Databases at the intersection of storing data and processing streams, for, e.g. time series forecasting and realtime analytics. Do you need a specialist database for this? Sometimes, irritatingly, it seems to be useful to have a tool which can handle rapidly changing data.
Log files
Write to a file; This is usually OK for my purposes, but sometimes is not feasible due to concurrency problems.
RRD
RRD is not flashy or new but remarkably capable; designed for network and computer monitoring but basically any real time data with a ring buffer (i.e. fixed maximum history size of interest) can be stored and processed. I like the utilitarian aesthetic.
What data can be put into an RRD?
You name it, it will probably fit as long as it is some sort of time-series data. This means you have to be able to measure some value at several points in time and provide this information to RRDtool. If you can do this, RRDtool will be able to store it. The values must be numerical but don’t have to be integers…
This is good for debugging something that crashes and you want to know what happened just before.
Redis
Redis
is adept at heavy write-transactions, so time series stuff works.
You can just run it without setting up your special dedicated server.
Convenient for things that are just big enough to fit in your
memory but you need to process the crap out of them fast.
Easy set up, built-in lua interpreter, fashionable enough for wide support.
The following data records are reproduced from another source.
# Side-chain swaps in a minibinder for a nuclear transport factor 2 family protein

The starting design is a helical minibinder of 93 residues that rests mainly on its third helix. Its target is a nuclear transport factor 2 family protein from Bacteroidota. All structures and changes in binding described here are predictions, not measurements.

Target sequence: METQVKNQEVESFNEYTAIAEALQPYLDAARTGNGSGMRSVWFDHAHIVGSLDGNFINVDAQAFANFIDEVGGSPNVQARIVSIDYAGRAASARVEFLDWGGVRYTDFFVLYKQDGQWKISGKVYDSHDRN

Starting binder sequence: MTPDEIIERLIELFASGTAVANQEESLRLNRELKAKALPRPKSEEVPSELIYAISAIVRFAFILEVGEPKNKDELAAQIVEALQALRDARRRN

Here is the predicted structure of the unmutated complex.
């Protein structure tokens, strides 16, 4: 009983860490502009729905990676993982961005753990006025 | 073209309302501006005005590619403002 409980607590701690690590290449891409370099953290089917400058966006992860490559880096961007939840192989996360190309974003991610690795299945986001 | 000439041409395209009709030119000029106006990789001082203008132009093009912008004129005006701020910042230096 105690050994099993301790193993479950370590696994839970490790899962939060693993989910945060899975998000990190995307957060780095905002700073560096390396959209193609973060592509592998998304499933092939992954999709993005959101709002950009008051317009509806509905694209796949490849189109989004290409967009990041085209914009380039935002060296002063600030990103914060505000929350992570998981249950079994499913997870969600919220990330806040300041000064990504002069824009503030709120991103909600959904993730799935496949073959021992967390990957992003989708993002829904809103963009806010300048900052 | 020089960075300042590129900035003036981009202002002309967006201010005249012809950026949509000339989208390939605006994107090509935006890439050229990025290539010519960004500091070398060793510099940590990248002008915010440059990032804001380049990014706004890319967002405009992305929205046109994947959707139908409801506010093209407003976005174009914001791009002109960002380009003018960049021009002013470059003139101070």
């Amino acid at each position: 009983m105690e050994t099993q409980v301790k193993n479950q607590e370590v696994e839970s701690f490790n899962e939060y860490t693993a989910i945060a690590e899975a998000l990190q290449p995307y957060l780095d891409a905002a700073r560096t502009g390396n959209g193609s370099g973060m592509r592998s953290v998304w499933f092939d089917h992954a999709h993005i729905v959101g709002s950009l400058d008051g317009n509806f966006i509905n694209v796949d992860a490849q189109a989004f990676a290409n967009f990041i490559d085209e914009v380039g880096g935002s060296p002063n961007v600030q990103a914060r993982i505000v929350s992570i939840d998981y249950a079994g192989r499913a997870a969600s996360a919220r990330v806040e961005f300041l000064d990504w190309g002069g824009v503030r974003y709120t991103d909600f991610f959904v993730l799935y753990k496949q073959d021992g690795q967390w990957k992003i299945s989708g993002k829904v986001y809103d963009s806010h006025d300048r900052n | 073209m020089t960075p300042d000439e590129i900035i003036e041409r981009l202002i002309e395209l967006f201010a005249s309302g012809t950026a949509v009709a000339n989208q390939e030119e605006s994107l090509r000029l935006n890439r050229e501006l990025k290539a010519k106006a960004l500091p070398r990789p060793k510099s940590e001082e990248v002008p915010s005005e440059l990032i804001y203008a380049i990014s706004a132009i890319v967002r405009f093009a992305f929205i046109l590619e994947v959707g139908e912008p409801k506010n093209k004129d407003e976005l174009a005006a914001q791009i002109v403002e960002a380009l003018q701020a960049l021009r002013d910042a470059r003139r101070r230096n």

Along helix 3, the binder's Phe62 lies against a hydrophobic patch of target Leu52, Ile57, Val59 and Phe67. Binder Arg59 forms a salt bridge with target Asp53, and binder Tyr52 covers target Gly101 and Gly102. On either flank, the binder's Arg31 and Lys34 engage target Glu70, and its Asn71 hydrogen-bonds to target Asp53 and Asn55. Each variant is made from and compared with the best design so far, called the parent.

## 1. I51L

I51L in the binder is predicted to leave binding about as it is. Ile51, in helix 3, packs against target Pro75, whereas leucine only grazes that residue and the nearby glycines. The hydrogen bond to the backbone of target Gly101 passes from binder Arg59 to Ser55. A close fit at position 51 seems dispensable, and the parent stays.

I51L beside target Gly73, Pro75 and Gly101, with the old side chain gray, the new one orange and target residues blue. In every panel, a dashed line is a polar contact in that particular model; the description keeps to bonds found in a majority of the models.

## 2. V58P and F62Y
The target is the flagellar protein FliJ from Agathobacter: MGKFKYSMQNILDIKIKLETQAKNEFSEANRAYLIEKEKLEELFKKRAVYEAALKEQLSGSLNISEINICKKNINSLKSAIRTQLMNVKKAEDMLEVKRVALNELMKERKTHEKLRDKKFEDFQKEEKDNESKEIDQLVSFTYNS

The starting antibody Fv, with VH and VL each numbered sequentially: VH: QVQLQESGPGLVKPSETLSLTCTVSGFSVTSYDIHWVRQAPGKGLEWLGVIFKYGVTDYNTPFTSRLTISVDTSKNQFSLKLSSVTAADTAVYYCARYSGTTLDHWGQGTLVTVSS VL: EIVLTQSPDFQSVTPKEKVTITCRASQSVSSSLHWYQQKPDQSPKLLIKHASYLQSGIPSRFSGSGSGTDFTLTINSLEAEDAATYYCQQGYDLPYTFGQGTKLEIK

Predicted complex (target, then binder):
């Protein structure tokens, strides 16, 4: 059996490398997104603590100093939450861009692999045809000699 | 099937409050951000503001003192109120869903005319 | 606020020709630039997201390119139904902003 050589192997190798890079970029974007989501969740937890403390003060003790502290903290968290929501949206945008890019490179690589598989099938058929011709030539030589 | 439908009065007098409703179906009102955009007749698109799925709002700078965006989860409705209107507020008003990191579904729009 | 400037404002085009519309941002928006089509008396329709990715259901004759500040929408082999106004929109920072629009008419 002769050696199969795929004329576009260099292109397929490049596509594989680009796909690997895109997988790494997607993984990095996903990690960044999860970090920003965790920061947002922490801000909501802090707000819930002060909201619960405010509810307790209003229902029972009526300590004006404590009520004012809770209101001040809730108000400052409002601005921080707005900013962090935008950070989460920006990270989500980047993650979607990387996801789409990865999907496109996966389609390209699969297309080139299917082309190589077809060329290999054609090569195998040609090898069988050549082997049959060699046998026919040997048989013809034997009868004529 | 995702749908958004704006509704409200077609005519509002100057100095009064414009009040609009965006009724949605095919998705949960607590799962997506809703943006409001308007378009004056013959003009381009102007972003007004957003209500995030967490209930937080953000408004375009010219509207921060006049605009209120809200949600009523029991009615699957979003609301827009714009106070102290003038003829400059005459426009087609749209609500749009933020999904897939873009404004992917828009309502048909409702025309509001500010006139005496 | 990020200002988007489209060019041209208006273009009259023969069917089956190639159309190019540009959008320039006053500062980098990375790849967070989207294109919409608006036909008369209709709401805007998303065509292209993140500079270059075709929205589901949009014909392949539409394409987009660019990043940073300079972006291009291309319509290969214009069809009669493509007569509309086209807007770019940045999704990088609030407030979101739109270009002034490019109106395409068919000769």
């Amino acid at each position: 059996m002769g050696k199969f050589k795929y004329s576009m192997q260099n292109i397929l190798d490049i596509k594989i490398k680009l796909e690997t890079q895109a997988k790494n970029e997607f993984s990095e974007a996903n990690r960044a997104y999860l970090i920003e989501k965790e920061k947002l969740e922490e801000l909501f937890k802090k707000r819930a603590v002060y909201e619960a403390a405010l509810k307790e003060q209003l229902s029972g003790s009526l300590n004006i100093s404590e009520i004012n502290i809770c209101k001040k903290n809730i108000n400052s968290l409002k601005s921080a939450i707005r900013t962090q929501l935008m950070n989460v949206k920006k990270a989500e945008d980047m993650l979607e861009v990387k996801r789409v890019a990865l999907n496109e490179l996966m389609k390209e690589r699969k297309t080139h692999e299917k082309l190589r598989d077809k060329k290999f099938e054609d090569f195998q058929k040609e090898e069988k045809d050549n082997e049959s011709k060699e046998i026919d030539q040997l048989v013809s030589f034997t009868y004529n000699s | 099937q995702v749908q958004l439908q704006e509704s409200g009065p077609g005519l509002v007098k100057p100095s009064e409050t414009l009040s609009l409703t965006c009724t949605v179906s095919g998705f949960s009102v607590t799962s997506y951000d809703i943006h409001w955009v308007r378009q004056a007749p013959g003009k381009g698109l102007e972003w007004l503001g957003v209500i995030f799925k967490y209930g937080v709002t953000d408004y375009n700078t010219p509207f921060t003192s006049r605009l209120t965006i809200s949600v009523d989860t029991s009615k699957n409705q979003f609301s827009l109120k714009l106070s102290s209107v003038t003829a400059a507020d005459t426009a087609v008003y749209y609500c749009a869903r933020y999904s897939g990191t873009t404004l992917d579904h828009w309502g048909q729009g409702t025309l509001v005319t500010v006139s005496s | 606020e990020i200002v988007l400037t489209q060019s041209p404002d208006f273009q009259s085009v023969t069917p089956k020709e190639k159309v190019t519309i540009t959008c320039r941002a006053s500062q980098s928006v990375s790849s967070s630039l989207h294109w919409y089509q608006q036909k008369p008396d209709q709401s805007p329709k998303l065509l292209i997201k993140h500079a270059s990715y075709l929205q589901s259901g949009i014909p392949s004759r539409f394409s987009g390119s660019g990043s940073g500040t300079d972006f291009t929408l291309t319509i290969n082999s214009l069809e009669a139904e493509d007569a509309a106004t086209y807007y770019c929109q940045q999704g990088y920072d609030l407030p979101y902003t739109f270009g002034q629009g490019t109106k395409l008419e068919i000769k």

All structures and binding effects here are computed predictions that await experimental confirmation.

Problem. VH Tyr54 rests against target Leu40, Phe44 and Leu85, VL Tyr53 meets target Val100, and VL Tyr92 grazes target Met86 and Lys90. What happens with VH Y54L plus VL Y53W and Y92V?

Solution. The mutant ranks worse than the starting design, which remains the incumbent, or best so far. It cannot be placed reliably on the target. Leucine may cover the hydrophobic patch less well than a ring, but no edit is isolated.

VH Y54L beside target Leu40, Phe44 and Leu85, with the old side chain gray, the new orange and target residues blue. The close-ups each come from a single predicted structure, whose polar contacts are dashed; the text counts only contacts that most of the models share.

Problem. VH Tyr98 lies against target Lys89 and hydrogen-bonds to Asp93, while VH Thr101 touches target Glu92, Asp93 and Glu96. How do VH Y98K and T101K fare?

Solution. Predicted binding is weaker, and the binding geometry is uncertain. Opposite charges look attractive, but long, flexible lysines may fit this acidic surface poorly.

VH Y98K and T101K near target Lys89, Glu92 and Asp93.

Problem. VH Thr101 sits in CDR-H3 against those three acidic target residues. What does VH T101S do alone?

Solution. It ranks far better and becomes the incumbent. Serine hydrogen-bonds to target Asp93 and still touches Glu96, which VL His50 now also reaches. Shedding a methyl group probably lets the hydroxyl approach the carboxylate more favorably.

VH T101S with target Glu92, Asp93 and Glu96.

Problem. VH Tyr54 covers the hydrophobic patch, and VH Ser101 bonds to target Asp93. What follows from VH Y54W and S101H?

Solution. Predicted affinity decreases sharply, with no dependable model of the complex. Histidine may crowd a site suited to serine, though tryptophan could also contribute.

These last two have met all my needs. Inevitably, when trying to find a solution to a problem I got recommendations for many more which I list below in the hope that someone else might need them. I do not.
InfluxDB
Influxdb
is a database designed to query time-series live,
by current time, relative age and so on.
The sort of thing designed to run the kind of elaborate real time situation
visualisation that evil overlords have in holographic displays in their lairs.
Comes with free count aggregation and lite visualisations.
Haven’t used it, just noting it here, will return if I need a dashboard of
malevolence for my headquarters.
Haven’t used it.
Druid
druid
, as used by airbnb, is “a high-performance, column-oriented,
distributed data store” that claims to be good at events also.
Prometheus
Prometheus is an open-source systems monitoring and alerting toolkit originally built at SoundCloud. […] Prometheus’s main features are:
- a multi-dimensional data model with time series data identified by metric name and key/value pairs
- PromQL, a flexible query language to leverage this dimensionality
- no reliance on distributed storage; single server nodes are autonomous
- time series collection happens via a pull model over HTTP
- pushing time series is supported via an intermediary gateway
- targets are discovered via service discovery or static configuration
- multiple modes of graphing and dashboarding support
Haven’t used it.
Heroic
Heroic
, by Spotify
Heroic is our in-house time series database. We built it to address the challenges we were facing with near real-time data collection and presentation at scale. At the core are two key pieces of technology are Cassandra, and Elasticsearch. Cassandra acts as the primary means of storage with Elasticsearch being used to index all data. We currently operate over 200 Cassandra nodes in several clusters across the world serving over 50 million distinct time series.
Good onya. I have not used it.
RethinkDB
rethinkdb
is a database which does push instead
of being polled. Recently
open-sourced, eminent pedigree, haven’t used it.
Materialize
Meterialize by materialize.io:
Materialize is a streaming database for real-time applications.
Materialize lets you ask questions of your live data, which it answers and then maintains for you as your data continue to change. The moment you need a refreshed answer, you can get it in milliseconds. Materialize is designed to help you interactively explore your streaming data, perform data warehousing analytics against live relational data, or just increase the freshness and reduce the load of your dashboard and monitoring tasks.
Materialize focuses on providing correct and consistent answers with minimal latency. It does not ask you to accept either approximate answers or eventual consistency. Whenever Materialize answers a query, that answer is the correct result on some specific (and recent) version of your data. Materialize does all of this by recasting your SQL92 queries as dataflows, which can react efficiently to changes in your data as they happen. Materialize is powered by timely dataflow, which connects the times at which your inputs change with the times of answers reported back to you.